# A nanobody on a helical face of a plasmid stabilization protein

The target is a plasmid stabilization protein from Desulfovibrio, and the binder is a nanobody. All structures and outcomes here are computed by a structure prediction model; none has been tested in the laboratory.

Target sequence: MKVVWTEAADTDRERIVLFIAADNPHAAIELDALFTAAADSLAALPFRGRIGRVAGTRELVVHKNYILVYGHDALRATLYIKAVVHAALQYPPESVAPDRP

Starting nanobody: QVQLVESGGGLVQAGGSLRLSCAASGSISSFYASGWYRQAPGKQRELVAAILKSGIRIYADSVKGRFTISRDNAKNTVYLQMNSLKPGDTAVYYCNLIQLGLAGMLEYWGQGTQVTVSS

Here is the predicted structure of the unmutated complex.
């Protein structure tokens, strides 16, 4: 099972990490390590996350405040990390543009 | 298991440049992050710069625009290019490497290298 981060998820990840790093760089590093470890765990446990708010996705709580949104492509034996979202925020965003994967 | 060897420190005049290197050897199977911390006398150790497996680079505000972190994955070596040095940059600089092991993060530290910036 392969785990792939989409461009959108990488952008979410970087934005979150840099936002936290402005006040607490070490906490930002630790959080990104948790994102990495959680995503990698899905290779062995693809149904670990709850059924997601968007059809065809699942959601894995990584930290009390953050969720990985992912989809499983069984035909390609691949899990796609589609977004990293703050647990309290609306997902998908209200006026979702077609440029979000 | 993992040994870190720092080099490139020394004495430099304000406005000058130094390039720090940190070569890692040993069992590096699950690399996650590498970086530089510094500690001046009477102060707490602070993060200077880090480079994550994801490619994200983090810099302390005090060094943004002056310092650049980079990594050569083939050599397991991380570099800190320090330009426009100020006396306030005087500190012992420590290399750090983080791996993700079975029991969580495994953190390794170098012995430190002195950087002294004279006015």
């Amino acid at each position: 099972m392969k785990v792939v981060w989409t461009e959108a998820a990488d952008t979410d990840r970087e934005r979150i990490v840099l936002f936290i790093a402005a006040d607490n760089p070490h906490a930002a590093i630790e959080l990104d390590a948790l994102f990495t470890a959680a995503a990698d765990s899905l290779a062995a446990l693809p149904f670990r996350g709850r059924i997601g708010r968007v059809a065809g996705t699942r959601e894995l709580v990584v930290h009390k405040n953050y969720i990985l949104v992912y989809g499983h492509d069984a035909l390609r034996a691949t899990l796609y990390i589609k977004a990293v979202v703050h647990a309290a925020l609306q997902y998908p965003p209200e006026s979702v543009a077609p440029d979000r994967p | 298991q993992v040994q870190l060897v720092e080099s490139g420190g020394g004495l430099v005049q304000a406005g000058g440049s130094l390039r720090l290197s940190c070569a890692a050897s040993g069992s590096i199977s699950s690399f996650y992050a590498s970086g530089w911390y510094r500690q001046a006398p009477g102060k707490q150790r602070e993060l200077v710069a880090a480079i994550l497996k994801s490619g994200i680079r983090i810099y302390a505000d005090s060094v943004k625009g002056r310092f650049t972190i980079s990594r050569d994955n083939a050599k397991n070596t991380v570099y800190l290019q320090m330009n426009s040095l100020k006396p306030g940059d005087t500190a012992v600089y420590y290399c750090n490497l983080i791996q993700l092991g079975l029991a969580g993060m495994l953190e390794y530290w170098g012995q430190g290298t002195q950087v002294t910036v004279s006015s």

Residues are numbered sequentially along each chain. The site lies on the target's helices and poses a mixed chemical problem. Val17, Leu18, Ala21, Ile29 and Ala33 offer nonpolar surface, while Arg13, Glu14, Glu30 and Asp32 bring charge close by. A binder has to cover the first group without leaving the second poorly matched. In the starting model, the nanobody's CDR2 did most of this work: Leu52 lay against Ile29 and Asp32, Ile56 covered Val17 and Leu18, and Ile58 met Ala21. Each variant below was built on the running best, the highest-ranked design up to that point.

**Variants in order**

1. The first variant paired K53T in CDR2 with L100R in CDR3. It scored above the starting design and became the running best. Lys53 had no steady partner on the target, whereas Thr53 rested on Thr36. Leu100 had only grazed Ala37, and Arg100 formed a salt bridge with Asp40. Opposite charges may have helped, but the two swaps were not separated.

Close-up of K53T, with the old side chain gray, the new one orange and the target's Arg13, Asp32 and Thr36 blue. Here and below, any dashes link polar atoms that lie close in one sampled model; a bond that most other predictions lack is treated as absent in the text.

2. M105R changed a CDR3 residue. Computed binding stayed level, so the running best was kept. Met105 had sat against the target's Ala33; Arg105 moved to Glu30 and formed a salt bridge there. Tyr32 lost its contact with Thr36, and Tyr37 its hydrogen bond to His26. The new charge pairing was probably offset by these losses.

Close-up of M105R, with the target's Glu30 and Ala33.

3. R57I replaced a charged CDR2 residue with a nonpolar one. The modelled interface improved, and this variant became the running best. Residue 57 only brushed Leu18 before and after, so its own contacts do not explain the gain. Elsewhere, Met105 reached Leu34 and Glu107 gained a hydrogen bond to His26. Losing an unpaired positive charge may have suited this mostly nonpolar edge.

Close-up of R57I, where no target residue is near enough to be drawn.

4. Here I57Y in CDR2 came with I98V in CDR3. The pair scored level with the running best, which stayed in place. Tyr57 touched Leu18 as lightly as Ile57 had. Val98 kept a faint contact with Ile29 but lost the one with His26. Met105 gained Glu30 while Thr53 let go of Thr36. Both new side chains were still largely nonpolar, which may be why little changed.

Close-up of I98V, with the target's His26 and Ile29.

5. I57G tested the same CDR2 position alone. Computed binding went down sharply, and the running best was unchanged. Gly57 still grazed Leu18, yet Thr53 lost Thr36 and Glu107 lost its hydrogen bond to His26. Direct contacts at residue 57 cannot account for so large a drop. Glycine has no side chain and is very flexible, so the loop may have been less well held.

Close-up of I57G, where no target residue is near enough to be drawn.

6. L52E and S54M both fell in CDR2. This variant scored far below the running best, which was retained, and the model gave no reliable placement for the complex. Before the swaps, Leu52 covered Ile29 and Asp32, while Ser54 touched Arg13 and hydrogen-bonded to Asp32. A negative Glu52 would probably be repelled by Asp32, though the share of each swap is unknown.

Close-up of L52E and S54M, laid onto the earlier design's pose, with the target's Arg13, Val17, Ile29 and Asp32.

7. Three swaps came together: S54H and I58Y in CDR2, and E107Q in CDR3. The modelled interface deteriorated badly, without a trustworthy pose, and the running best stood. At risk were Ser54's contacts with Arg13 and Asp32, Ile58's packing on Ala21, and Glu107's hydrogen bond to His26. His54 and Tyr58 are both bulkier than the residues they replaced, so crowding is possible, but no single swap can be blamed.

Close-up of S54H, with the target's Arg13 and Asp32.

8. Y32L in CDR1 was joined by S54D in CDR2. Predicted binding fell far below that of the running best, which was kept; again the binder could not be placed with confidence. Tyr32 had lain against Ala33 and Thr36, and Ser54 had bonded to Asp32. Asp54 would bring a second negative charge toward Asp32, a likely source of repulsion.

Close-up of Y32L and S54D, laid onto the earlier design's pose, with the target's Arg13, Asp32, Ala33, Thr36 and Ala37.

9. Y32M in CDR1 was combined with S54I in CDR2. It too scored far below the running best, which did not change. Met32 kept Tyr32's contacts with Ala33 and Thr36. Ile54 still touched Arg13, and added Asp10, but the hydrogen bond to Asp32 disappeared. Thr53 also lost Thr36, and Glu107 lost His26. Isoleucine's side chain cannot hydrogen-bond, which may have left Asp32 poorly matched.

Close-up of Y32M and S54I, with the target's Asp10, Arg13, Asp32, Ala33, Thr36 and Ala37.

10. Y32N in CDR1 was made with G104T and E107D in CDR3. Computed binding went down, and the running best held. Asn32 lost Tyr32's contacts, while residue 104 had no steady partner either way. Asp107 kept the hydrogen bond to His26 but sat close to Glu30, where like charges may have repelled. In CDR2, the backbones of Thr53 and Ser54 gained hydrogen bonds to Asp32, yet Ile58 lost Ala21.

□ □ □ □ □ □ □

▶ _What is being asked_: Give only the number of lines in the entries that contain "onto".

▶ _Response box_: 2